Complainant's memory challenged by officers' lawyers at Neptune 4 police hearing

Lawyers for two Toronto police officers accused of unlawfully arresting four teenagers in 2011 cross-examined the third and final complainant in a police discipline hearing on Friday.

The 22 year-old man was 16 — and therefore can't be identified — when he and three friends were arrested on Neptune Drive in the Lawrence Heights area by Const. Adam Lourenco and Const. Scharnil Pais.

Charges against the teens were eventually dropped while the violent confrontation led to the officers being charged with misconduct under the Police Services Act.

On Thursday the complainant told the hearing that on the evening of Nov. 21, 2011, Lourenco and Pais approached the group while they were walking outside of a public housing complex and said they matched the description of robbery suspects.

The complainant told the hearing that when the officers said he and his friends were not under arrest, they walked away. At the point, he said Lourenco became "angry" and punched one of the teens multiple times before drawing his gun.

On Friday, Lourenco's lawyer, Lawrence Gridin, attempted to cast doubt on the story by referring to inconsistencies between the version told at the hearing, in a police interview, and in an a complaint to the Ontario Independent Police Review Director (OIPRD).

"Would you agree that your memory of what happened that night is pretty selective?" Gridin asked.

"I disagree," the complainant answered. "There are some things I remember and some things I don't remember."

To Gridin's increasing frustration the complainant repeatedly said he could no longer recall when asked about specific details of the night of the arrest.

When the lawyer attempted to expose errors in the summary of the arrest in the OIPRD complaint, the complainant said he was "nervous" and "traumatized" when he gave that statement.

"I was nervous but was trying to tell the truth to the best of my ability," he told the hearing.
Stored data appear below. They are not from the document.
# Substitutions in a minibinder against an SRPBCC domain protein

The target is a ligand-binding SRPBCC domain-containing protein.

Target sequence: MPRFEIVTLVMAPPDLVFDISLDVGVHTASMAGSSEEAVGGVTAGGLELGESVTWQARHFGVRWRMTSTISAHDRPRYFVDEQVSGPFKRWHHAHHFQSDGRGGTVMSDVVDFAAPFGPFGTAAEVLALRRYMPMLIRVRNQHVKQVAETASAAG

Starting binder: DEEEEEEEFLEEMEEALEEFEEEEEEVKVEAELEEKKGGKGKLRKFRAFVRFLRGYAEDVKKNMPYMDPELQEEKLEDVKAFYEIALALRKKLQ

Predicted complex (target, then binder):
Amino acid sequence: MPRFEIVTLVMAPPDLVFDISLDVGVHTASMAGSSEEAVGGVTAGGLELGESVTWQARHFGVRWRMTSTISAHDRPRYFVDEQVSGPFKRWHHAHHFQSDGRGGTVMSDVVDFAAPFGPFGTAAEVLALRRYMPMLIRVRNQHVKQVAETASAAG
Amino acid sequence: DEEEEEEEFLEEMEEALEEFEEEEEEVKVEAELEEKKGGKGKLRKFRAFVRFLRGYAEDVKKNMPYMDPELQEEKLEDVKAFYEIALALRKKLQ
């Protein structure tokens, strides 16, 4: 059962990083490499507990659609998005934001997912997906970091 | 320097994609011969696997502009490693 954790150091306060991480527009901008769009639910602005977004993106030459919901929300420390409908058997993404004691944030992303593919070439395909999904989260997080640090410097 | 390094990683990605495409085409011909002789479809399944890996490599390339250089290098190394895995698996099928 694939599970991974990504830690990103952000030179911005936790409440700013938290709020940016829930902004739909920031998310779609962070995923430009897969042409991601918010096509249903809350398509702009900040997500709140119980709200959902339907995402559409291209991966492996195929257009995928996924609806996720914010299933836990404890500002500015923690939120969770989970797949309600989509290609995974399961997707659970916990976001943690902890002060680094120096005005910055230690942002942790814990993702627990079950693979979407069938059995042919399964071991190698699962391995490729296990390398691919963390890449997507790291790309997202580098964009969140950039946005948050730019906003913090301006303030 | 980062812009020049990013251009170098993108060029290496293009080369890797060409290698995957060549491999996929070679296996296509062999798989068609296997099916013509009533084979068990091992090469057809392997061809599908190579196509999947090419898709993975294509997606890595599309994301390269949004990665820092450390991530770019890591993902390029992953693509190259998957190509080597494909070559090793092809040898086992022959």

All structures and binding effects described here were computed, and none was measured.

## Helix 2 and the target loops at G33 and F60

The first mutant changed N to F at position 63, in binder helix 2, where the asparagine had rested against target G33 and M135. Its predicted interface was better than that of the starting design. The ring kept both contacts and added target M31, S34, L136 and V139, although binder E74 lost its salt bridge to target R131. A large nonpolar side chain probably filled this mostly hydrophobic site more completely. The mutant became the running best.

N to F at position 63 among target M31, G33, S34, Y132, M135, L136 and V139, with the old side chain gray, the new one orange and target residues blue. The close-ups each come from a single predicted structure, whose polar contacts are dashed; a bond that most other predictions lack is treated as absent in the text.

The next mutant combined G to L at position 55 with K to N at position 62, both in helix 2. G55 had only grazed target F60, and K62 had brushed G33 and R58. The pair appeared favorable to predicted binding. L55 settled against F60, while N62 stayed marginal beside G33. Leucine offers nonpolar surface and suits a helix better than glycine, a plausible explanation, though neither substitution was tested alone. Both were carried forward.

When Gridin put forward his version of events, the complainant's memory was clear on key moments in the arrest.

One of the teens was "belligerent" towards the officers, Gridin proposed.

"No," the complainant said.

The teen refused to listen, the lawyer said.

"Not true."

The same teen spat in Const. Lourenco's face, Gridin suggested.

"No," the complainant replied.

The hearing will resume in September.